Timber served as a major economic driver in Southeast Alaska in the 1970s and 1980s, boasting 3,543 industry jobs in 1991, but environmental and federal pressure all but wiped out the industry since.

Timber served as a major economic driver in Southeast Alaska in the 1970s and 1980s, boasting 3,543 industry jobs in 1991, but environmental and federal pressure all but wiped out the industry since.

Mallott said just because logging operations will pick up doesn’t “lessen our want to be good land stewards … and move our thinking forward.

“When we say ‘Haa Ani,’ ‘Our Land,’ … it’s Southeast Alaska. ‘Our Land’ is more than that 2 percent Sealaska owns,” he said, referring to Tongass National Forest, which at more than 20 million acres is the largest national forest in the U.S.

Of the 70,000 acres recently acquired, 1,099 will be used for small economic activity such as energy projects and cultural tourism and 490 acres include cemeteries and historic sties.

Mallott said natural resources and timber is just one leg of Sealaska’s platform, the other two being government services, and seafood and organic foods. He said Sealaska officials have spent the last 18 months looking at every aspect of the seafood industry, from processing to large fishing fleets.
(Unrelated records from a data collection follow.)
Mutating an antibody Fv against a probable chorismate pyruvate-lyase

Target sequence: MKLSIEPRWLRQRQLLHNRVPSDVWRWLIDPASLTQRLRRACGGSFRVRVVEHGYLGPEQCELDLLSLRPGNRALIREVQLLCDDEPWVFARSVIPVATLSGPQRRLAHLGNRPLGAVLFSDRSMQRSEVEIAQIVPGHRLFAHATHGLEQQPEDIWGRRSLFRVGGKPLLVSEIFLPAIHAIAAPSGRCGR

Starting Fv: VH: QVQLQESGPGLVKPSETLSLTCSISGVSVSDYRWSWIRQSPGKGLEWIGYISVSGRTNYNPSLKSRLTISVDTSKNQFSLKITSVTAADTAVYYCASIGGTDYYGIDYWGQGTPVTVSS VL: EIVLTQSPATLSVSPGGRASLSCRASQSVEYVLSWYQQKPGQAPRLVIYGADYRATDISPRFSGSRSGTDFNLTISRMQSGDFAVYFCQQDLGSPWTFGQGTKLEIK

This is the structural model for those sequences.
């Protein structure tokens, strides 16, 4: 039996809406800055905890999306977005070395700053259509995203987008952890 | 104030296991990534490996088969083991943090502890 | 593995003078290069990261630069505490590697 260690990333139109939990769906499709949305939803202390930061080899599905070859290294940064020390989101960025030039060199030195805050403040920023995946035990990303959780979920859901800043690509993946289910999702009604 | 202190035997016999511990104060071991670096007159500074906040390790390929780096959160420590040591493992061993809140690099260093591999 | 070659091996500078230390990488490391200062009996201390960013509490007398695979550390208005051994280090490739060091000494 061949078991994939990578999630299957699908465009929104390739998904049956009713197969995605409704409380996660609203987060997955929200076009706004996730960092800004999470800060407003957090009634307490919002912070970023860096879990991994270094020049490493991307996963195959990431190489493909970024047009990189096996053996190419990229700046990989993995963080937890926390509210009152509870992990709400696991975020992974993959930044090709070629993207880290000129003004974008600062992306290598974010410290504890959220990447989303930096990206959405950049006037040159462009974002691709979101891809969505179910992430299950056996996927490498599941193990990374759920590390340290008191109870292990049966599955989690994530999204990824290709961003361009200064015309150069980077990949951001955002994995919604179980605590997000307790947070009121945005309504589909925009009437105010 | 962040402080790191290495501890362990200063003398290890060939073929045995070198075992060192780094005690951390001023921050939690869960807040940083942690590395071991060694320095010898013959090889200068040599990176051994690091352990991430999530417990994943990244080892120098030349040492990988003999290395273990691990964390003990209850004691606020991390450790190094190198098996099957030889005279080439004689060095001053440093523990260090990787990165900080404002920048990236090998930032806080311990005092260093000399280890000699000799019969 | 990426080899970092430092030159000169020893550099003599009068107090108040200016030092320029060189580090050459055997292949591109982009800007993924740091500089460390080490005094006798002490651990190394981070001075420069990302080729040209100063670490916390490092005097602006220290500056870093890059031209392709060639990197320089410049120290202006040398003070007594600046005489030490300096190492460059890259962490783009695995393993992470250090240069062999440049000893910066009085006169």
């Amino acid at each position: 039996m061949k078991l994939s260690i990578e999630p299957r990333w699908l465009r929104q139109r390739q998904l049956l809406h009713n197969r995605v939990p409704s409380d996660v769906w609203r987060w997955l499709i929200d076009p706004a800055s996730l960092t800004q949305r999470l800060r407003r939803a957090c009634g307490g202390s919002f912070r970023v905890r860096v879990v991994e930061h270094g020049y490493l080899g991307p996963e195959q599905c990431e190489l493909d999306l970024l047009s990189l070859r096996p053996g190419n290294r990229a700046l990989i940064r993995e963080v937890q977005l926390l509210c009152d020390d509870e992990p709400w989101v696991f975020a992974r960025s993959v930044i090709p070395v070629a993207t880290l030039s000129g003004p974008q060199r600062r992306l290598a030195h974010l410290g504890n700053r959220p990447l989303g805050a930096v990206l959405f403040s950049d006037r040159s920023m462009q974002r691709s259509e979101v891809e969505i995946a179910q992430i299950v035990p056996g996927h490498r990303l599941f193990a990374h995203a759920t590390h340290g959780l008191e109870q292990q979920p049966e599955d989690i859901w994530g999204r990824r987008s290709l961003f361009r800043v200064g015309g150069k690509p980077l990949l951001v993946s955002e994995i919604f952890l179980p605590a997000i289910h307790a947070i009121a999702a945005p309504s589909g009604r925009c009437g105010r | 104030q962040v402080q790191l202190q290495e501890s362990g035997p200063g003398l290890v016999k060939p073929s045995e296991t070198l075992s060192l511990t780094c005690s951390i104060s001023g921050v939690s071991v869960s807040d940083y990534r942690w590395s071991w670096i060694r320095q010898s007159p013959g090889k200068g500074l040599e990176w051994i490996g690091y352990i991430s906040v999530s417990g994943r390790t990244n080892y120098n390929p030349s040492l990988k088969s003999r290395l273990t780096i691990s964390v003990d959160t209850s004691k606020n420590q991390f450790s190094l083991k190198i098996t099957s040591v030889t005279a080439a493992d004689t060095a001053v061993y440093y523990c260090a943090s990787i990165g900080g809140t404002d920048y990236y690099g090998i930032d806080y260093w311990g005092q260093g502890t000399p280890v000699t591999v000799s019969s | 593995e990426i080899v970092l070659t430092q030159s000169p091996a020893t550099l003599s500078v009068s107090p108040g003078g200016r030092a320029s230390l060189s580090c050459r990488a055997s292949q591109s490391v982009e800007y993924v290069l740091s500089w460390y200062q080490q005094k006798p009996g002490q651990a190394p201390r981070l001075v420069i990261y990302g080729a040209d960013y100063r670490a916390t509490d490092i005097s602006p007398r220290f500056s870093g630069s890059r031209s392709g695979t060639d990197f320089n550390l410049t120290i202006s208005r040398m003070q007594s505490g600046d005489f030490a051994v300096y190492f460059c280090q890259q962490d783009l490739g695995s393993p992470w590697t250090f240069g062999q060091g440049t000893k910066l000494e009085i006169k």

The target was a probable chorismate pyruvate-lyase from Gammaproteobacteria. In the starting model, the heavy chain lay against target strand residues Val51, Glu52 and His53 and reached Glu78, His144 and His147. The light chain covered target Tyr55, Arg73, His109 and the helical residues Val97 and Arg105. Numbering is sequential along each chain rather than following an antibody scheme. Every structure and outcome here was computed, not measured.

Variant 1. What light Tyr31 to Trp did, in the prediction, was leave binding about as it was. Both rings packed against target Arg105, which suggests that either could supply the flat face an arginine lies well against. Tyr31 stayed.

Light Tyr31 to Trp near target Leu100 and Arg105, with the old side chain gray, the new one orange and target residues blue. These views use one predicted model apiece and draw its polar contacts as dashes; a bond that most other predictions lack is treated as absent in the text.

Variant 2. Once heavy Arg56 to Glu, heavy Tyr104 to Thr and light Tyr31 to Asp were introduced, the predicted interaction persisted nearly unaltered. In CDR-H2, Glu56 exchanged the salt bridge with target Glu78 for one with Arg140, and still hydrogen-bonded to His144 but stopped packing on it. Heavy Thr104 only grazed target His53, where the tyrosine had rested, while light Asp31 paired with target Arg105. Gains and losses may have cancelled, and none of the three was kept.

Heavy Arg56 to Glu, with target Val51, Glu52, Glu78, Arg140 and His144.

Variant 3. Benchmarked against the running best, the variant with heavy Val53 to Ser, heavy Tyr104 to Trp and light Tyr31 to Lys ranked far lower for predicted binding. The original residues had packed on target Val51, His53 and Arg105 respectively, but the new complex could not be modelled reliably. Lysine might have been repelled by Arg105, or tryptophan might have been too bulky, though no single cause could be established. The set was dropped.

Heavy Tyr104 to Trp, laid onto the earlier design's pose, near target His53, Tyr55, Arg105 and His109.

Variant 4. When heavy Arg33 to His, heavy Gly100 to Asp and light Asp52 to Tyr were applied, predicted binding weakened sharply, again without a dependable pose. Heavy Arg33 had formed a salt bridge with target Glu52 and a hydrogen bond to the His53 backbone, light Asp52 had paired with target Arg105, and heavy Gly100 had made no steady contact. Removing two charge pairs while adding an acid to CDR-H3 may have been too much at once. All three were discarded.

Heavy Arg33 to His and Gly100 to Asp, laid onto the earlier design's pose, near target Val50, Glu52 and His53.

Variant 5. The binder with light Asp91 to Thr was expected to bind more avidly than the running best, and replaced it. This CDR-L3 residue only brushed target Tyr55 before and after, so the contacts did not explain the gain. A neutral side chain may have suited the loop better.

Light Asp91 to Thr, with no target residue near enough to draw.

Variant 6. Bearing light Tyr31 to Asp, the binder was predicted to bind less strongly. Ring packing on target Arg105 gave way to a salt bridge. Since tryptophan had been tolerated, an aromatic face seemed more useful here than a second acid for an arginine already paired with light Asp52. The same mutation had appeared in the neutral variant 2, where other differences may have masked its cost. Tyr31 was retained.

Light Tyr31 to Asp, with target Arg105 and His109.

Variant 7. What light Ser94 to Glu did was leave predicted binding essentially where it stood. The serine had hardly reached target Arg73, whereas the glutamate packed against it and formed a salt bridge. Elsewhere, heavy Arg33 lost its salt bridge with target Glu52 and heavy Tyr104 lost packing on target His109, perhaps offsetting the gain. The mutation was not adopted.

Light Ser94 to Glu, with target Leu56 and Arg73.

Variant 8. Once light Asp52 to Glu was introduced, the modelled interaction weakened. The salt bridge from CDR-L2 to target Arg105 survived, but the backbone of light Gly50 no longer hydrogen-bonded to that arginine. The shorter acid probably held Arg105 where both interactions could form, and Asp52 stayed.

Mallott said Sealaska will be picky in where it invests; any companies purchased must show a positive cash flow and Sealaska wants to see a 15 percent return in order to limit financial risks.
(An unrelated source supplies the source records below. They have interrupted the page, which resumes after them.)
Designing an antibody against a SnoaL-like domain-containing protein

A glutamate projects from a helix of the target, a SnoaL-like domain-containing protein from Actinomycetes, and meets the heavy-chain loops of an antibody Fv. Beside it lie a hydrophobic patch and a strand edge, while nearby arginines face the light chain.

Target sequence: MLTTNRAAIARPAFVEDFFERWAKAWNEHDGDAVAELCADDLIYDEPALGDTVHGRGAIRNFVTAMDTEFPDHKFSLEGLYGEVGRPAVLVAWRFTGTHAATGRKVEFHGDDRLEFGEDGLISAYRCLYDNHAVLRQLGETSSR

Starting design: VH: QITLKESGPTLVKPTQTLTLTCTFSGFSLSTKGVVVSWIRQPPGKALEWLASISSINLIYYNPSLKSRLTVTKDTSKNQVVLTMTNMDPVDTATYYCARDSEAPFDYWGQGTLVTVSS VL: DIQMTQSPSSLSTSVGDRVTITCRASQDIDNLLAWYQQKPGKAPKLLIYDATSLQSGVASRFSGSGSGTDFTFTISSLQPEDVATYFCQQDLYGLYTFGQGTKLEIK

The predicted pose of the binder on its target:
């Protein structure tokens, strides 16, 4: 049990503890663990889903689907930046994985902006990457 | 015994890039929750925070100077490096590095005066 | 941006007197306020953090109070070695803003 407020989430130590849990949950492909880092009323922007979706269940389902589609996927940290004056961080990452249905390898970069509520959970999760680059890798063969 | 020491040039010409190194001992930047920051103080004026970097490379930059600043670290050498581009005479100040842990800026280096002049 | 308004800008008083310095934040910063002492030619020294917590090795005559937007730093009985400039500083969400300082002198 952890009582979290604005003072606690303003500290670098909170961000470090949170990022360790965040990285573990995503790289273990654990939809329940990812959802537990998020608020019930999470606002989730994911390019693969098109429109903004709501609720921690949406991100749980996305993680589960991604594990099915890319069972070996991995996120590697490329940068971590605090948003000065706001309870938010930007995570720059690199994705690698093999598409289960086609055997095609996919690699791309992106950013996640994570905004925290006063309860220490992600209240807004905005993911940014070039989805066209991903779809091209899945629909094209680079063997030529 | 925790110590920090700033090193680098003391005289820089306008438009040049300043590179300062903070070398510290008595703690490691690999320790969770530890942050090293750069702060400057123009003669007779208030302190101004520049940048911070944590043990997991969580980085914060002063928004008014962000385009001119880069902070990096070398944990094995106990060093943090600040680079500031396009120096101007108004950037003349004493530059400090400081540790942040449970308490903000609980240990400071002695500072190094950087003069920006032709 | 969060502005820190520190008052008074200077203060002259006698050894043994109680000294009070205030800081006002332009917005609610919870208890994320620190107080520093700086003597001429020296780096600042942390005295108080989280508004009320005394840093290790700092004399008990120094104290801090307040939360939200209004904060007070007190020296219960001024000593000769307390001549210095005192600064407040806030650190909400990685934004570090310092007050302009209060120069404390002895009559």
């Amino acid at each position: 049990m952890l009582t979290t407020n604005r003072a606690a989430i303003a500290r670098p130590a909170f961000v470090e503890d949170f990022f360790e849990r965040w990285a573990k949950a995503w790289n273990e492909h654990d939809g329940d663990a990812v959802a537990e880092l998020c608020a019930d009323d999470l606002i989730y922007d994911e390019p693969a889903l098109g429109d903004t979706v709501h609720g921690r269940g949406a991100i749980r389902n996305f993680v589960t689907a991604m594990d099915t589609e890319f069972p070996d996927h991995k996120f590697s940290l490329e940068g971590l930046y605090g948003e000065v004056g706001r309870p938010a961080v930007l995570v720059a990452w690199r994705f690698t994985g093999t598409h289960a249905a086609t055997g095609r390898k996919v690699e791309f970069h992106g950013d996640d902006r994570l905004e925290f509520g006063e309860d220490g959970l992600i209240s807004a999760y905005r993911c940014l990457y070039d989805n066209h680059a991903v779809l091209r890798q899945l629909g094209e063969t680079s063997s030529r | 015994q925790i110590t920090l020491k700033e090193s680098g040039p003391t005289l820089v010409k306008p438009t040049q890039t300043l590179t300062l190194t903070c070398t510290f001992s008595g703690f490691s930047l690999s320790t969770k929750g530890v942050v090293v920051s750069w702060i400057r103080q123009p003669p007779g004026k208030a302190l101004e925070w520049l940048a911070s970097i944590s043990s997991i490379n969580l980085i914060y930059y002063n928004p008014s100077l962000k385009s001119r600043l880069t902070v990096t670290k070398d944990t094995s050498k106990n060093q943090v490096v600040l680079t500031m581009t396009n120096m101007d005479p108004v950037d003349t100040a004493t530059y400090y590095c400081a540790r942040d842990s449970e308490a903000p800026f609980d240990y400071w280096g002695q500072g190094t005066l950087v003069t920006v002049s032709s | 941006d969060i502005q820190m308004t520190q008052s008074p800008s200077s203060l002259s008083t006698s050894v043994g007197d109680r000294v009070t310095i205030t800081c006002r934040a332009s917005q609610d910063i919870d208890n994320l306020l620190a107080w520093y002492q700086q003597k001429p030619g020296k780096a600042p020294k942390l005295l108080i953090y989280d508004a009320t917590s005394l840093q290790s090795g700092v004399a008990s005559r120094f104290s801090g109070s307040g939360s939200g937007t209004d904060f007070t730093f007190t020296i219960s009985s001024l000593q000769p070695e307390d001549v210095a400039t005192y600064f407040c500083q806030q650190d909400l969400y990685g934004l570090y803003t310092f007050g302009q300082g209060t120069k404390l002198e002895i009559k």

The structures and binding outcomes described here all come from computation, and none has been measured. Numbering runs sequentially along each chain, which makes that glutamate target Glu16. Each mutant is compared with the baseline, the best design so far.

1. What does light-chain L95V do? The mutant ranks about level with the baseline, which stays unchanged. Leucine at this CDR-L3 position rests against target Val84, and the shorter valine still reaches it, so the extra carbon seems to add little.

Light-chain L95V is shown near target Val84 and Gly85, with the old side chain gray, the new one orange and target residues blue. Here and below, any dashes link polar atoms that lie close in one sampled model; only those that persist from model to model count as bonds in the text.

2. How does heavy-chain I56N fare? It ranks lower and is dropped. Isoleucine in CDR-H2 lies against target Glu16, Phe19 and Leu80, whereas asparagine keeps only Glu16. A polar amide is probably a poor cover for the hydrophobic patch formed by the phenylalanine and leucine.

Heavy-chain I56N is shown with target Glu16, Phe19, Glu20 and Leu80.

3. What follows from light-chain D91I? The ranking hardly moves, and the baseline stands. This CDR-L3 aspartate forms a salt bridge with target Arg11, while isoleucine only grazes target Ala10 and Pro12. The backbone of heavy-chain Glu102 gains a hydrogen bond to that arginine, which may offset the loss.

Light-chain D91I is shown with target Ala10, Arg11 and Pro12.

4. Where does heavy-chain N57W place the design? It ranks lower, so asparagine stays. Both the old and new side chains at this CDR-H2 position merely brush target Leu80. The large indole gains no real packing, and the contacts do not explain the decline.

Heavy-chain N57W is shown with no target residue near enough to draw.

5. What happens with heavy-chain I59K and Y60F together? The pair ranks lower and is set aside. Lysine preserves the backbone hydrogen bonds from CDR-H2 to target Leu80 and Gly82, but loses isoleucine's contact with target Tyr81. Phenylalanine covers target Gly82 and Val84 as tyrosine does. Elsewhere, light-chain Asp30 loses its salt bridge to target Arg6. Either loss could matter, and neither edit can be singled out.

He also said Sealaska is interested in building partnerships for cultural tourism opportunities, praising what Huna Totem has accomplished with Icy Straights Point and the Central Council of Tlingit and Haida Indian Tribes of Alaska’s plan to turn the Thane Ore House into a cultural immersion park.

 

Eye on Southeast

Mallott said the company and its board are also keeping an eye on statewide developments. Even though Sealaska doesn’t necessarily rely on state funds, it won’t be insulated “any more than any other business” from the recession the state now finds itself in, he said.

In particular Mallott shared concern for the Alaska Marine Highway and how budget cuts will impact shareholders in rural communities. The 2016 ferry schedule has the fewest number of vessels in operation in decades, resulting in less frequent travel to rural villages.

“It’s made us want to understand the risk communities take … and be part of the policy conversation,” he said. “ … And we’re very concerned about AMHS.”